Shade groaned, swallowed sickly. Gradually, a pinpoint of light pierced the darkness. Wraith. He could feel Wraith’s life force. Thank the gods. Relief made his shoulders sag, but only for a second. He couldn’t sense Eidolon. Blindly, he reached out with his hand as though he could touch his brother. Skulk caught his arm, twined her fingers through his.
“Breathe, Paleshadow,” she whispered, using the childhood nickname she’d given him over eighty years ago. “We’ll get through this.”
Not if E was dead. Shit, he was the brother who kept them all level, who kept Roag in line and Wraith alive.
Awareness sifted through him. Eidolon. He was safe.
The pain faded, but a gnawing, aching emptiness drilled one more hole into Shade’s soul.
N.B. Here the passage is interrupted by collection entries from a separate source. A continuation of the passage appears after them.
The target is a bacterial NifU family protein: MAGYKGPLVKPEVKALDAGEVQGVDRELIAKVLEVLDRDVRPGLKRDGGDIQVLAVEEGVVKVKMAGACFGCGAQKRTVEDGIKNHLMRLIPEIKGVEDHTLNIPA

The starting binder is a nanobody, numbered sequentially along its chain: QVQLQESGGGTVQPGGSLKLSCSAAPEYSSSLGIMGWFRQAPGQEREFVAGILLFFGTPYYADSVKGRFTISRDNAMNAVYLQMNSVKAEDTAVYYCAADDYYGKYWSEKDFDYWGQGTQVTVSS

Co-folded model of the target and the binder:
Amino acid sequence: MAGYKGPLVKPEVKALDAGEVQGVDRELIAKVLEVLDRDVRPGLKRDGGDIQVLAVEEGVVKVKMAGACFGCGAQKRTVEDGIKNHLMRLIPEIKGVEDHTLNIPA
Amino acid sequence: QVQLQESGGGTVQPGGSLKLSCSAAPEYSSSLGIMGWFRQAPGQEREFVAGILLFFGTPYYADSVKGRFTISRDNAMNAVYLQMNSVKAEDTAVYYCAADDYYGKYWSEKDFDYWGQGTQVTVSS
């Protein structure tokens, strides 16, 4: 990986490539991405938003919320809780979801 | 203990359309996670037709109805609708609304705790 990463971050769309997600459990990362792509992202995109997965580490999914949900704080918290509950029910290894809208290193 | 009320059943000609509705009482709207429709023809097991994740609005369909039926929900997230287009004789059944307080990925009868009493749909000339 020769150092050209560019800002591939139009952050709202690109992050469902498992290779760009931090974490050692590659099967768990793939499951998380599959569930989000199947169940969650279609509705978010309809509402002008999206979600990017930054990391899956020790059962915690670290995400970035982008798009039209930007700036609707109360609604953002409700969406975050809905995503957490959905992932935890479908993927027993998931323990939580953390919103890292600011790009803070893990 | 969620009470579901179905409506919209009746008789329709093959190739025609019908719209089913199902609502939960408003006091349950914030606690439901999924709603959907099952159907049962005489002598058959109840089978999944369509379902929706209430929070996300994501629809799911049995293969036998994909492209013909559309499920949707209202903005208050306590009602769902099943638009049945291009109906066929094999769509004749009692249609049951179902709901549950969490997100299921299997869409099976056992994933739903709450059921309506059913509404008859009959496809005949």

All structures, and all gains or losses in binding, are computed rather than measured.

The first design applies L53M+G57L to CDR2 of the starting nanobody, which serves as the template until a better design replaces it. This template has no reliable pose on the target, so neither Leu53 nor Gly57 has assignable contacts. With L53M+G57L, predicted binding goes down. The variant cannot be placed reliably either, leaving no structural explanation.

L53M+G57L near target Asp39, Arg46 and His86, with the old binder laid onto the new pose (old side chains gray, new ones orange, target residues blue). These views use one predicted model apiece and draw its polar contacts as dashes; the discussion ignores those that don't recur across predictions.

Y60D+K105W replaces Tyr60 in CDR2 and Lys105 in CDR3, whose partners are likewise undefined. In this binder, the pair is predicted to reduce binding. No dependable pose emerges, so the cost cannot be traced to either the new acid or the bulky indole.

Seminus demons were connected to all their brothers, and when one died, he took a chunk of his surviving siblings with him. Thirty-seven deaths later, Shade felt like a colander.
“Who was it?” Skulk asked softly.
“Roag.” He drew in a deep, shuddering breath. “It was Roag.”
“I’m sorry.”
“So am I,” he said, but it was an automatic response. As much as he hated to admit it, the world was now a better place.